WD Red Drives

Re: RAID 5

If you can verify that the Reds can run in RAID mode 0 or 1 with striping they will 99.9 sure also run RAID 5 on the same controller.

Meaning you have to verify this yourself so you can get a refund, if  the drives don’t work, why you can NOT trust anything WD claims you MUST verify the controller/NAS drive combination yourself in a working environment best with a lot of files on it (more than one million files is best)  (and best to buy the drives in one go so you fill your enclosure(s)/NAS to (hopefully :)) get the same firmware(FW) version in the drives (you risk getting nasty hard to find failures if you have more than one FW version connected on the same controller)

If you are going the NAS way I suggest you to contact the NAS manufacturer and get a confirmation from him that the Reds can run in all the RAID mode(s) that you need and access the manufacturer userforum so you can get info from other users as to which drives work reliable on the RAID controller(s)/NAS model.

Also be warned that RAID 5 (apart from lower performance compared to 10 (mirroring with striping)) can take like forever to rebuild (severel days if you have big raid) and you risk that one more drive fail before finishing rebuild and you loose your data.

I have also used RAID 5 but reverted to run RAID 10 and use a not so powerful (cheaper) controller or NAS and spend the money saved on more drives (Sure WD really likes this suggestion) cause the RAID 10 is simpler and thus more reliable in the long run +many NAS runs “smoother” with RAID 10 than 5 but you have to verify that for your NAS.
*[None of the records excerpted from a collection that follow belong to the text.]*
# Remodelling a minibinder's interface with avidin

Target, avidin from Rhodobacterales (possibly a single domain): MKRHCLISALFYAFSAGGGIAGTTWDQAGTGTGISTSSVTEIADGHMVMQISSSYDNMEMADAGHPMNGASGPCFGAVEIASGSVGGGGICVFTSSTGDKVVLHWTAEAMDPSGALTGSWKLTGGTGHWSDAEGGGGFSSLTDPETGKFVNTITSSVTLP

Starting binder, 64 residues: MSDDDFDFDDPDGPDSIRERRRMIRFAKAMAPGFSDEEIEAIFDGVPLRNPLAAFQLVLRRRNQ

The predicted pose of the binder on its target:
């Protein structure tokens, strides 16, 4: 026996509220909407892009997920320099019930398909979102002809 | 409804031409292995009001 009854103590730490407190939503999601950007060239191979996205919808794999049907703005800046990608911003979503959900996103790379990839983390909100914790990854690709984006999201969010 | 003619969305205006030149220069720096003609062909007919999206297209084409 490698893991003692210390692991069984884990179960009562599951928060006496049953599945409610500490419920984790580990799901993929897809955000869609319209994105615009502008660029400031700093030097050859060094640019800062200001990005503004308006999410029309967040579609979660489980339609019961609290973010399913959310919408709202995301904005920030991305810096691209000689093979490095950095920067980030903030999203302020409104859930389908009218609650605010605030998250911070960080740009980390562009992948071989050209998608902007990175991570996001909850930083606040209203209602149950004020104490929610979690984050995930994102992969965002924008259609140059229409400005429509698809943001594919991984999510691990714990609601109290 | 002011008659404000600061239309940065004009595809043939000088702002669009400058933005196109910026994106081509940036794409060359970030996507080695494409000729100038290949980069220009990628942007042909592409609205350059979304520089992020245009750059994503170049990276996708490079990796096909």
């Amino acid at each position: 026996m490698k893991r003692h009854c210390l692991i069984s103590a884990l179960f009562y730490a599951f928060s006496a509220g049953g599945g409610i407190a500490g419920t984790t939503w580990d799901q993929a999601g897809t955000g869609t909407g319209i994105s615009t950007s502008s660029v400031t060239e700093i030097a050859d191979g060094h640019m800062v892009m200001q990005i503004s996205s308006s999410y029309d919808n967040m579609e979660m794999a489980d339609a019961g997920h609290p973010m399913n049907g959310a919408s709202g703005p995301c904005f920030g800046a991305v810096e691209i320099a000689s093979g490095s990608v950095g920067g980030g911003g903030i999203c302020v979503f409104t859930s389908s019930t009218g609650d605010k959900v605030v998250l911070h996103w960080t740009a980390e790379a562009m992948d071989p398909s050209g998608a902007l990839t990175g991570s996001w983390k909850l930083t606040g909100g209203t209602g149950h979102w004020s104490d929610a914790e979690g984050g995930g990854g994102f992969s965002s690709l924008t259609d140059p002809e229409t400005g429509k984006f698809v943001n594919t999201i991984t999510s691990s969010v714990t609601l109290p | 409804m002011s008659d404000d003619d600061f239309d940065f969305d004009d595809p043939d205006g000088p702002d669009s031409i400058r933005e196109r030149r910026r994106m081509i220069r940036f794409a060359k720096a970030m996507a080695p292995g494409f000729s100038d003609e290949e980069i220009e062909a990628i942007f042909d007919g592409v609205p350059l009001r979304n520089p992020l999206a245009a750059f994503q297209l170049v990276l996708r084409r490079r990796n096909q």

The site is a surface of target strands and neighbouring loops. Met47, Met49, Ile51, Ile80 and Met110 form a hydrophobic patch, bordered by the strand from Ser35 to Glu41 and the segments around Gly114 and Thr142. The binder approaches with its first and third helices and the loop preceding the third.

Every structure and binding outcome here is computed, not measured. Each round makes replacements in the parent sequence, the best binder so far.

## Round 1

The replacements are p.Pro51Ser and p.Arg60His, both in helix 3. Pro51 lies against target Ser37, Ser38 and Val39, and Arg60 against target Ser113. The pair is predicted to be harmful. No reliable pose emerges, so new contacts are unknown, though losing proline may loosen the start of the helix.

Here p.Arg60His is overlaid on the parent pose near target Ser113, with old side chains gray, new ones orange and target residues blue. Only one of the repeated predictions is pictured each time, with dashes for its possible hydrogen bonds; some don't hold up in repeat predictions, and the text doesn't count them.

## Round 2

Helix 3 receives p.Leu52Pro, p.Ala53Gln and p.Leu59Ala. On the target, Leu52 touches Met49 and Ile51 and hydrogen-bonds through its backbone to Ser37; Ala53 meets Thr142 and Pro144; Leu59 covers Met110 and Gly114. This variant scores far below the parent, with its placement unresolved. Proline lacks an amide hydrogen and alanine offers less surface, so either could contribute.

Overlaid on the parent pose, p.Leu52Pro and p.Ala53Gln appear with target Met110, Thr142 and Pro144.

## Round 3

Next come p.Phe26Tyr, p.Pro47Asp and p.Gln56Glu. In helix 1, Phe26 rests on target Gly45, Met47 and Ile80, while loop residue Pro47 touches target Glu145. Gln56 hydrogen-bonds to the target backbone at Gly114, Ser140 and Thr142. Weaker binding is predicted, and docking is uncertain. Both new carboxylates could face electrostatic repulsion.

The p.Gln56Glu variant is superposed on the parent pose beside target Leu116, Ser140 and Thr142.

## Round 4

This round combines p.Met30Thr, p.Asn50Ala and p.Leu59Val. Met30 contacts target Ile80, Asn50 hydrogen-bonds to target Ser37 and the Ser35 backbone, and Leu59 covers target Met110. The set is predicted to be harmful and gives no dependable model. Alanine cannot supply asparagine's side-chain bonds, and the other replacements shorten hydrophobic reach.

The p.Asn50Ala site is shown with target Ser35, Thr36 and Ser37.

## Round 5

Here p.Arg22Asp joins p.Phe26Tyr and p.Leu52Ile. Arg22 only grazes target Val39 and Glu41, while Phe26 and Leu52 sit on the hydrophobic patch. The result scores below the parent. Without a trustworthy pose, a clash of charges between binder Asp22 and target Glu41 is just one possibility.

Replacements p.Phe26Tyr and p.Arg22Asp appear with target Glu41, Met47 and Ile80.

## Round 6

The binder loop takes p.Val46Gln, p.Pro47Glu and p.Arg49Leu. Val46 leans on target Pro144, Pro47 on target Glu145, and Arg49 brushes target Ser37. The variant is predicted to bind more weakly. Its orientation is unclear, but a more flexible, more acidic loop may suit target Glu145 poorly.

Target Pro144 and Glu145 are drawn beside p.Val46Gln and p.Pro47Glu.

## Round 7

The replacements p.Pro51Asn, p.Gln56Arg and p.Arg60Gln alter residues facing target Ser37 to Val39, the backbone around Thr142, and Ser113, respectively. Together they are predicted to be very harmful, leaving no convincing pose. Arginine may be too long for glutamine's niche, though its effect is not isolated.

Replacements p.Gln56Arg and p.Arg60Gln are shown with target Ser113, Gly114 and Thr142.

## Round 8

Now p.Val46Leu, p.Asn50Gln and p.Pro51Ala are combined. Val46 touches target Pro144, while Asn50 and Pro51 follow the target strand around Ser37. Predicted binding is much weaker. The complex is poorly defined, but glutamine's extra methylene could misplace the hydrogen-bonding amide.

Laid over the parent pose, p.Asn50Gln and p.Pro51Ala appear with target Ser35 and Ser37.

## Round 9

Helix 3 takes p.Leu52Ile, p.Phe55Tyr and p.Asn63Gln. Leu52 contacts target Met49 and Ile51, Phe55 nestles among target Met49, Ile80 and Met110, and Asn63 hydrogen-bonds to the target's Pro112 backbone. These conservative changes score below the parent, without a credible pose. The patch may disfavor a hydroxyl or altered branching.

Murphy’s law for RAID also dictates if a RAID 5 fails it will fail on 2 drives (before rebuild is finished) and if A RAID 10 fails it will fail on only one drive :smileyvery-happy:

Also if you are running with a hot spare (drive) that RAID will only fail when you try to add the spare drive to the array to gain more space :slight_smile:

A joke apart from it has actually happened to me with a RAID 5.

Personally I would not buy any WD NAS but go for Synology (not QNAP the have (?had) problems when you reach a high number of files, look in QNAP forum) why they have a bigger user base and most times answers and gives a solution if you contact their support. That is NOT the case for WD even if you have spend a small fortune on their RAID Edition drives, you will have to support yourself and/or use this forum where there luckily  is some very skilled people (like ex. fzabkar)

Re:

“3D Active Balance Plus — Our enhanced dual-plane balance control technology significantly improves the overall drive performance and reliability. Hard drives that are not properly balanced may cause excessive vibration and noise in a multi-drive system, reduce the hard drive life span, and degrade the performance over time.”

I bet if you buy a 10 pack of Reds  like 30 to 50% of them will vibrate, its an old problem for WD also for their RE series drives, but must confess that I have not tried a RED.

Re:

“RAID-specific time-limited error recovery (TLER) — The drive limits the ‘hang’ experienced on a read error in order to avoid a RAID controller considering the drive dead / offline.”

The big question here for me is if  the TLER implementation is done so you can use Reds on a RAID controller (ex.Areca) or just made so you only can use Reds in a NAS that is certified to work with the drive.

In principle If you must use a RED for “desktop use”, the controller (on the mainboard) must be set to run in RAID mode (you can not disable TLER on Reds) but I must confess I don’t know if ex. Intel ICH will have TLER enabled if you set it to RAID in bios and just run one drive in one array, so you can boot OS from it . (some MBs must have 2 harddisk drives connected for BIOS to show RAID “menu” even if you just want to use one drive)

But we don’t know cause WD (as usual) don’t tell exactly where you can use or not use the Reds, and basic data like if or not the drive is designed so it must operate in a environment where there is an air flow or can live with no ventilation is(as usual :)) not specified.

So why do I still buy WD drives ?

Simple I am forced by the fact that there effectively is only two 3 1/2" Harddrive manufactures left in the world, WD and Seagate.

But I have seriously considered to upgrade to a 1 gig connection (have opticfibre to ISP) and use a cloud based serverservice but still it will take some time to transfer like 10 TB of data over the net and I suspect that I will have to pay premium for the 1 gig connection and the (cloud)storage provider.